Disamping bahasa kasar ada bahas halus yang membutakan rakyat yaitu menghapuskan. Menilik lebih jauh menghapuskan bisa berarti menghilangkan yang jika diambil contoh kalimat menghilangkan nyawa maka itulah kerjaan politisi sekarang. Permainan bahasa yang susah dicerna dapat melegalkan eksistensi dirinya bergentayangan di panggung sandiwara politik.

Bahasa adalah mediasi paling sempurna dalam proses. Proses politik membutuhkan waktu, tenaga yang berkutik pada strategi khususnya bahasa. Kesempurnaan bahasa sebagai mediasi memberikan pendidikan negatif kepada para politisi yang tampak positif bagi masyarakat. Berkata bohong dan yang diperhalus dengan bahasa puitis dan memprihatinkan menyihir rakyat menjadi bola yang ditendang ke segala arah dengan mulut membisu.

Kejujuran menjadi barang yang diperjual-belikan dan tidak dijual dengan murah. Mahalnya kejujuran lewat kuasa bahasa negatif mendorong para politisi tidak konsisten dengan tebaran janji-janjinya. Kejujuran bukan lagi sebuah kata hati manusia melainkan telah menjadi romantisme kemunafikan saat politisi tertekan dan wajib melakukannya.

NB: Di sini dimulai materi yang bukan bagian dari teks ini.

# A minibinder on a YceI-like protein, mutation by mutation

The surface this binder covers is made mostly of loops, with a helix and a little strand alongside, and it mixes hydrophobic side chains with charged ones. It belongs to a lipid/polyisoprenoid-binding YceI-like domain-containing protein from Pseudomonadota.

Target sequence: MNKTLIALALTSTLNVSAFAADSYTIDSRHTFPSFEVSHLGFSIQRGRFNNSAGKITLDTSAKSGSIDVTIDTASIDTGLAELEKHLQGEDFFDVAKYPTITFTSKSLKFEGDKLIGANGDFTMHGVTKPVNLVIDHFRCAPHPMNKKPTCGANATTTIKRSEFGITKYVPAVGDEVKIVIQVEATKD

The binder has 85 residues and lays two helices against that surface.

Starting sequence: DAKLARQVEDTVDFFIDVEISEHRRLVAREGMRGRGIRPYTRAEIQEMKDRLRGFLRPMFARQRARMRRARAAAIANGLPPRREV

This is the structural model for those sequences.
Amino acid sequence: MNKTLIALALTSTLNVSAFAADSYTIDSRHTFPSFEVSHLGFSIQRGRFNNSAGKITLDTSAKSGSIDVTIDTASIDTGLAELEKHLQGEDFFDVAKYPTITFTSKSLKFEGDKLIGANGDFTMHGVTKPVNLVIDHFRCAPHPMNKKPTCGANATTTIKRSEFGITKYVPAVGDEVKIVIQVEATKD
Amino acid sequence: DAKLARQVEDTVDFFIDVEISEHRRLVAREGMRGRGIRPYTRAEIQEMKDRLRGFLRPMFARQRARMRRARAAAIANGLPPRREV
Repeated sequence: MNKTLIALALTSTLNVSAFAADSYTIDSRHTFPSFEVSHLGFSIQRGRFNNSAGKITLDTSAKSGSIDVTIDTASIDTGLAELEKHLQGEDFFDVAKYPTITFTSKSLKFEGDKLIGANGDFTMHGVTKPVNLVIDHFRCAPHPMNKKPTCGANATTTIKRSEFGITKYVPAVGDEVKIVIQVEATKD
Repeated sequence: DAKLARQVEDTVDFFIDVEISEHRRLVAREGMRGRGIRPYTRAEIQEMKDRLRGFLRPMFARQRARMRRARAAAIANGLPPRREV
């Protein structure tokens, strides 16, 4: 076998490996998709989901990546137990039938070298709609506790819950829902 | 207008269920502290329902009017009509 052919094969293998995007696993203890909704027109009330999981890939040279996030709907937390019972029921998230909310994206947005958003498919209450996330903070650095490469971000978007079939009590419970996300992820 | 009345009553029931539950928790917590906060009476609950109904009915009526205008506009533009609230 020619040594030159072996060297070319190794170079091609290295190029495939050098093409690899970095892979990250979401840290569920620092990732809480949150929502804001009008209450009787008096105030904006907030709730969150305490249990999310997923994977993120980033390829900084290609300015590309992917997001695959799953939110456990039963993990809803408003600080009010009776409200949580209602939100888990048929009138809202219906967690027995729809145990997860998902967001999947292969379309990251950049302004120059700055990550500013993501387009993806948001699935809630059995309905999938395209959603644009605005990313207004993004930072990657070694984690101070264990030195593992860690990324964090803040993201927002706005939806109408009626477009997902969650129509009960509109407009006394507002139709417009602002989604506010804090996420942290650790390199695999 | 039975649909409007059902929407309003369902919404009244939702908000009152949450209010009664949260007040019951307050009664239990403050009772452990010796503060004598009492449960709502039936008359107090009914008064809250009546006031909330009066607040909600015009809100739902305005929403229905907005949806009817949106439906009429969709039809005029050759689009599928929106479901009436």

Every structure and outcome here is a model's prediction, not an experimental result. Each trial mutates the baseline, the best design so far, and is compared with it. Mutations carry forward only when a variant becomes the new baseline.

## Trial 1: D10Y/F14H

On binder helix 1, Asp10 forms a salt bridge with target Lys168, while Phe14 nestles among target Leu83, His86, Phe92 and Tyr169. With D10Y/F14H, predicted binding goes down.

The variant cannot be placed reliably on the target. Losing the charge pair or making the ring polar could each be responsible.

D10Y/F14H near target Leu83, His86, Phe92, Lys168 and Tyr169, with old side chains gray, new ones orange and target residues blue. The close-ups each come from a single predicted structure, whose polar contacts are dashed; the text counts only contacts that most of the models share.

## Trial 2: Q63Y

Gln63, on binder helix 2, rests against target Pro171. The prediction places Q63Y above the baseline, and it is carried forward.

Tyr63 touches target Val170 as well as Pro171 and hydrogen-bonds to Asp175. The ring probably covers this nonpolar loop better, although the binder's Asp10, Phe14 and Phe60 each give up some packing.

Kewajiban itu dikarenakan proteksi atas kemunafikan agar tidak terdengar oleh publik.

Jika saja kuasa bahasa menjadi alat agar kejujuran dapat menjadi ritual dan kebiasaan hidup maka tak ada politisi yang hanya dapat bersilat lidah tanpa tahu seberapa sakit hati rakyat jika dikhianati.